Sepanjang pekan, rupiah terdepresiasi 0,28%, disusul peso Filipina yang melemah 0,19% dan baht Thailand yang turun 0,08%. Sementara itu, mata uang Asia lainnya justru menguat, dipimpin oleh yen Jepang yang melonjak 1,25%, diikuti won Korea 0,44%, dan ringgit Malaysia 0,43%.
Melemahnya rupiah terjadi meskipun indeks dolar AS turun 0,18% pekan ini. Sejak awal 2025, rupiah sudah kehilangan 1,25% nilainya, menjadikannya mata uang terlemah kedua di Asia setelah rupee India yang melemah 1,27% year-to-date.
Tekanan terhadap rupiah dipicu oleh arus keluar modal asing yang meningkat sejak pekan lalu. Di pasar saham, investor asing mencatatkan net sell Rp457 miliar hingga Kamis. Sementara itu, di pasar obligasi, investor asing melepas Rp1,78 triliun dalam dua hari perdagangan pertama pekan ini. Kepemilikan asing di Sekuritas Rupiah Bank Indonesia (SRBI) juga berkurang Rp3,5 triliun dalam sebulan terakhir, dan Rp25 triliun dalam tiga bulan terakhir.

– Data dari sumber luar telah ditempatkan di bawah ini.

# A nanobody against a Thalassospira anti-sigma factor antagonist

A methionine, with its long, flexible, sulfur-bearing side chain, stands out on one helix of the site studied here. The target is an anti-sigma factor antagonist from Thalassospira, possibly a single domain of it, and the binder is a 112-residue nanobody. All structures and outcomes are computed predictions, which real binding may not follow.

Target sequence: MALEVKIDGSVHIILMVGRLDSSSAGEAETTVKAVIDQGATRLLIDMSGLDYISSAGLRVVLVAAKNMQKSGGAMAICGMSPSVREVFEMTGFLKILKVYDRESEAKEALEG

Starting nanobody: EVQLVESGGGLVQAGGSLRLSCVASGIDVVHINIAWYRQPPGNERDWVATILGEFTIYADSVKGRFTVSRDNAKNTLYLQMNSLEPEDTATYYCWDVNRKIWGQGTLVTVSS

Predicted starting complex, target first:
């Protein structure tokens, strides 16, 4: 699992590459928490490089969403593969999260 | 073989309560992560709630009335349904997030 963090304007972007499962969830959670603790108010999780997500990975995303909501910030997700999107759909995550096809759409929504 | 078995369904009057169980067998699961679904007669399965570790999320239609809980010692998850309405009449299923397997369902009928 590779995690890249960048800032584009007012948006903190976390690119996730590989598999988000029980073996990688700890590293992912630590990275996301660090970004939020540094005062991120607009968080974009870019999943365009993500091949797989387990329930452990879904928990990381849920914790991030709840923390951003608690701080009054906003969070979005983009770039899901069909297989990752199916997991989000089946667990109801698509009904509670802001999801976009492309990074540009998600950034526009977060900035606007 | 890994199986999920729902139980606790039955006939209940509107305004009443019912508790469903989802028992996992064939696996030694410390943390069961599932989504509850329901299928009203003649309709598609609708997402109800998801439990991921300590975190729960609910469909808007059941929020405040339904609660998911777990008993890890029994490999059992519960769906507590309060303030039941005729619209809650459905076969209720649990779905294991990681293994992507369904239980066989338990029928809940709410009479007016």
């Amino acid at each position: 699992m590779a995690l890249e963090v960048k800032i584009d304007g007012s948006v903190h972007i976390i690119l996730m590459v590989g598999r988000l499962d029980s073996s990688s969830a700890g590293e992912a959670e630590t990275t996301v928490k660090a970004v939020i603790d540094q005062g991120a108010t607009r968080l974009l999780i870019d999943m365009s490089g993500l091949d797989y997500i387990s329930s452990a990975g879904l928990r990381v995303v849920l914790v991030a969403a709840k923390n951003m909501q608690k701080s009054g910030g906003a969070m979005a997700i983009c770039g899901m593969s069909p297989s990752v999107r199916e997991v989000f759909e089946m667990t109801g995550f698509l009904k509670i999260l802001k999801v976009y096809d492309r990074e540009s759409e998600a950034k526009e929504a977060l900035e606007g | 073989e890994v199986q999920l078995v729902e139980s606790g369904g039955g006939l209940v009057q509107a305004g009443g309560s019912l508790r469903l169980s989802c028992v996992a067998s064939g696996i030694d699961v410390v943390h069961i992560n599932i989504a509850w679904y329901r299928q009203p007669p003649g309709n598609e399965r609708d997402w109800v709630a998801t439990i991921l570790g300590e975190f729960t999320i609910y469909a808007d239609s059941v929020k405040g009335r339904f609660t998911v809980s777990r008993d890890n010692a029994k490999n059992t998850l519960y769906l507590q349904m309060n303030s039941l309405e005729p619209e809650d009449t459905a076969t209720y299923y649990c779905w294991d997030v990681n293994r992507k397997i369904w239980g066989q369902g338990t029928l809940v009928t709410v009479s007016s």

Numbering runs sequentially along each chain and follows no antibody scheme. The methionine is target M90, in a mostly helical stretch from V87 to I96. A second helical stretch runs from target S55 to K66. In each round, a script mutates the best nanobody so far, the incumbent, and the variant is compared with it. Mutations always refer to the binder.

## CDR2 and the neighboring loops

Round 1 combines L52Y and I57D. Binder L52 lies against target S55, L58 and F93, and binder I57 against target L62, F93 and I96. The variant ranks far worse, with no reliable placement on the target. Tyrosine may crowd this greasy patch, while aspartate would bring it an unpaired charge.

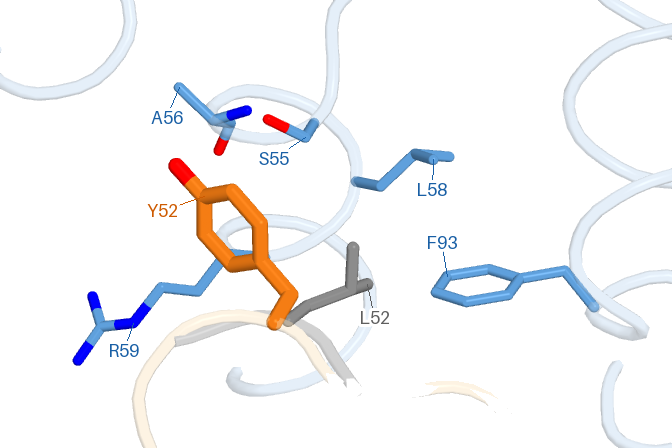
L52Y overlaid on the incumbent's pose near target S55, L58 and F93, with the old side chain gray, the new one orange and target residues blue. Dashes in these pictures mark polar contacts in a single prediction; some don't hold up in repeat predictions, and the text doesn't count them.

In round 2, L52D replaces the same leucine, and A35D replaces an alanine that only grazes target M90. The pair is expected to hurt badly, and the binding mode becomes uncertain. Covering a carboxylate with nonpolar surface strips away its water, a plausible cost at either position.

Di sisi lain, lelang SRBI terbaru menunjukkan penurunan bunga ke level terendah sejak instrumen ini diperkenalkan pada 2023. Bunga SRBI tenor 12 bulan turun ke 6,40%, sedangkan tenor 6 bulan menjadi 6,34%—level terendah sejak Oktober 2023. Bank Indonesia (BI) tampaknya mengurangi pemakaian SRBI sebagai instrumen moneter dan mengalihkan likuiditas ke pasar surat utang negara.
Penurunan nilai rupiah juga memicu kekhawatiran di pasar saham. Menurut analis JPMorgan Indonesia, setiap pelemahan rupiah 1% bisa menggerus pertumbuhan laba korporasi hingga 0,5%. Hal ini bisa berdampak pada daya tarik investasi dan memperburuk sentimen pasar dalam jangka pendek.
Dengan tekanan eksternal yang masih kuat, investor dan pelaku pasar akan mencermati langkah-langkah lanjutan dari BI serta dinamika pasar global yang berpotensi memengaruhi stabilitas rupiah dalam waktu dekat.